Is Antibes worth visiting?
Yes, Antibes combines a walled medieval Old Town, the original Picasso Museum and free public beaches within a 20-minute walk of each other. Few towns on the Riviera pack this much variety into such a small, walkable footprint.
What is the best time to visit Antibes?
May, June and September offer the best balance of warm weather and manageable crowds. Sea temperatures reach a swimmable 20°C by June and stay near 23°C through September, while July and August bring the highest prices and longest museum lines.
Is Antibes expensive for tourists?
Antibes runs cheaper than Cannes or Nice for food and beaches, since most of its coastline is free public access rather than paid beach clubs. Expect to spend €70–€100 a day on a budget covering meals, museum entry and local transport.
Is Antibes better than Cannes for a day trip?

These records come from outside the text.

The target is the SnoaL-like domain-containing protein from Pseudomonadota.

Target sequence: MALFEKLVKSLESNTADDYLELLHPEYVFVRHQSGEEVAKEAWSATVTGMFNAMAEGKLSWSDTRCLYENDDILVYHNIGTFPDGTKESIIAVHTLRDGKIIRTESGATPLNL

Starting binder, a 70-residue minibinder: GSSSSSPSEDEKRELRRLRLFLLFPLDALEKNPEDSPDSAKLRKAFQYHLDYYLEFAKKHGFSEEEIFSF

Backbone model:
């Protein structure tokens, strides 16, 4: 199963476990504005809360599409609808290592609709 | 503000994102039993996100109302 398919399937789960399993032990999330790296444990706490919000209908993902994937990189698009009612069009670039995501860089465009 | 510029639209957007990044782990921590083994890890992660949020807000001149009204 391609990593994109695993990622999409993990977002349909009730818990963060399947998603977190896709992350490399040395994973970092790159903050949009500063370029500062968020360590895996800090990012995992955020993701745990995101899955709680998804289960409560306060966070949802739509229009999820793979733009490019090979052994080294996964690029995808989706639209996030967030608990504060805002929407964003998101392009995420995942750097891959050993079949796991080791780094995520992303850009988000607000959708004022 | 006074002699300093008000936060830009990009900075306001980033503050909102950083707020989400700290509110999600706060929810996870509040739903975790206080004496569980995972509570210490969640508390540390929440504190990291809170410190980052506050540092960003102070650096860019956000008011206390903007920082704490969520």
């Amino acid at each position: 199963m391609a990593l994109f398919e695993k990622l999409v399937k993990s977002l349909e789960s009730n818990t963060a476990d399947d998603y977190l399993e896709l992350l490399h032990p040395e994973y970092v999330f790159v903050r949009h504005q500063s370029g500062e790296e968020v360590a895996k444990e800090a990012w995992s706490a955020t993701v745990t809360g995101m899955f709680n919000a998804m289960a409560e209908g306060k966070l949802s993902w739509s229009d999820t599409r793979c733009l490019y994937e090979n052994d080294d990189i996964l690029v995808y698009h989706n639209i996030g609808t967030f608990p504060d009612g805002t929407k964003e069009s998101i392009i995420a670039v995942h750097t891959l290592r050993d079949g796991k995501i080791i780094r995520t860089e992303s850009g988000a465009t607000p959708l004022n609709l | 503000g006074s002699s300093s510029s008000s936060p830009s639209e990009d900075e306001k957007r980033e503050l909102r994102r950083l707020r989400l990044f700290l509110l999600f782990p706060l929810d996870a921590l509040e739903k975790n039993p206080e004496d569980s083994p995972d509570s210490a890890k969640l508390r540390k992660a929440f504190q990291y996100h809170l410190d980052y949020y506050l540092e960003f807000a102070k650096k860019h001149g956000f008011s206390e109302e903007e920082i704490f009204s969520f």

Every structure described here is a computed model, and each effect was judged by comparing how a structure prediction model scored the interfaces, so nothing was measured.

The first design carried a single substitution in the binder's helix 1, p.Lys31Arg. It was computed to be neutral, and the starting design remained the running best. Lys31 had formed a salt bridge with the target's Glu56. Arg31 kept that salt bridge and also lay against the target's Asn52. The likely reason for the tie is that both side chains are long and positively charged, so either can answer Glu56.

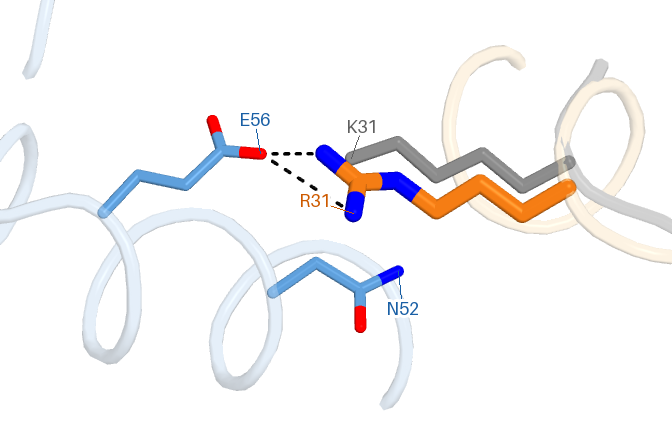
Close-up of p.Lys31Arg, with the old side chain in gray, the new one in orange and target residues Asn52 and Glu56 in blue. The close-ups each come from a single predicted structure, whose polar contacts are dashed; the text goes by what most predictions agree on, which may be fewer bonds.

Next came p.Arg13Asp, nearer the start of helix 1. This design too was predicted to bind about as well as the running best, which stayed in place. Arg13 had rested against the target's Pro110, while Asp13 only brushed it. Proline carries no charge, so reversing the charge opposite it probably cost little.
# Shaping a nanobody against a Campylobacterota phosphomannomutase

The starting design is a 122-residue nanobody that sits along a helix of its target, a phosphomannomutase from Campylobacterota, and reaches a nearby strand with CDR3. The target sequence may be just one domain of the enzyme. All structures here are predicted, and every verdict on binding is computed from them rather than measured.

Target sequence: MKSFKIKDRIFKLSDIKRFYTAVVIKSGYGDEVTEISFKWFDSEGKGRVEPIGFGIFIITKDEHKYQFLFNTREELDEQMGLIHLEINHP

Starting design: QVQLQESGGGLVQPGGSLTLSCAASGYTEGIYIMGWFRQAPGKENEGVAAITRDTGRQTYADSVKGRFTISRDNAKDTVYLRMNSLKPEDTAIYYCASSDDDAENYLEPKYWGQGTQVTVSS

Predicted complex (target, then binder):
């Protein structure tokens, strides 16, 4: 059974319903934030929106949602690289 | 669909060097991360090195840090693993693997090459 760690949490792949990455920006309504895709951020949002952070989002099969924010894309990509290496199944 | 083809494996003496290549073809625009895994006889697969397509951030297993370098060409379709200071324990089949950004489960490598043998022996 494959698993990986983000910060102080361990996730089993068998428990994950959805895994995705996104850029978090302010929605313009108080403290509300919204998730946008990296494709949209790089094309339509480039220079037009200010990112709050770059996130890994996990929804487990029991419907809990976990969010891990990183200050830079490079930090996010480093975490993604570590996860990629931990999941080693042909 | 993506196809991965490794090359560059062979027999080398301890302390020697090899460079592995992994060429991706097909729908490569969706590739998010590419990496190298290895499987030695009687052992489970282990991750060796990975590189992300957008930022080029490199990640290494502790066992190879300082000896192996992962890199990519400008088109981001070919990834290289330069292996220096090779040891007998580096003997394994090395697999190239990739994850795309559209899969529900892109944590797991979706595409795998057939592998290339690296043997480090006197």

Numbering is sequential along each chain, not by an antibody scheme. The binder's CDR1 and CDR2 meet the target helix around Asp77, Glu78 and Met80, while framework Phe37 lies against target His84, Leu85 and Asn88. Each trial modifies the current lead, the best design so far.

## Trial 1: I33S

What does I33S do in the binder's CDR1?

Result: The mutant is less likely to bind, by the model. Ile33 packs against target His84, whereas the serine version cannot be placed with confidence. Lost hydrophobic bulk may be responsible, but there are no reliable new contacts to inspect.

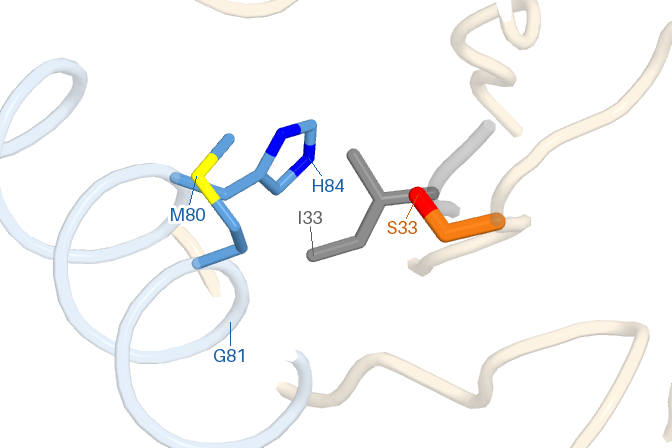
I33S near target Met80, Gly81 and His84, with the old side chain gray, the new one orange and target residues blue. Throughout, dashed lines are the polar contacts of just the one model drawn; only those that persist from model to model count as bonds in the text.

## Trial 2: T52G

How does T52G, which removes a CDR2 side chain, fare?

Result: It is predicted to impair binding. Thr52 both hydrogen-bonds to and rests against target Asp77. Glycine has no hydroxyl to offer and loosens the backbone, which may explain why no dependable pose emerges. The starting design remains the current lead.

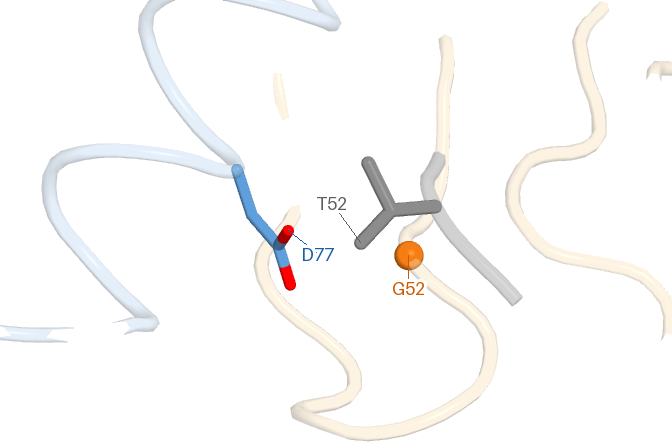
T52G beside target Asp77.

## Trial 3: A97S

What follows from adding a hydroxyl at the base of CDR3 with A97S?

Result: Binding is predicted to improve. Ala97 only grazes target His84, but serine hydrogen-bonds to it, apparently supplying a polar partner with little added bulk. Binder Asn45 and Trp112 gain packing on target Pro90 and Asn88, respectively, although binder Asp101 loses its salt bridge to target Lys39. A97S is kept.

Antibes offers more free, walkable sightseeing than Cannes, including its ramparts, market and beaches, while Cannes leans toward beach clubs and film-festival glamour with a higher price tag. A day trip from Nice to Antibes takes 25 minutes by train, making it the more budget-friendly stop of the two.
Final Thoughts
The strongest reason to prioritize things to do in Antibes over other Riviera stops is density a walled Old Town, an original Picasso studio and free swimmable beaches all sit within a 20-minute walk of each other. Most towns on this coast make you choose one of those experiences. Antibes gives you all three before lunch. Walk the ramparts near Boulevard James Wyllie at 7 p.m., when the light turns gold over the water and the tour buses have already left for Nice stay until the church bells at Notre-Dame de la Platea mark the hour.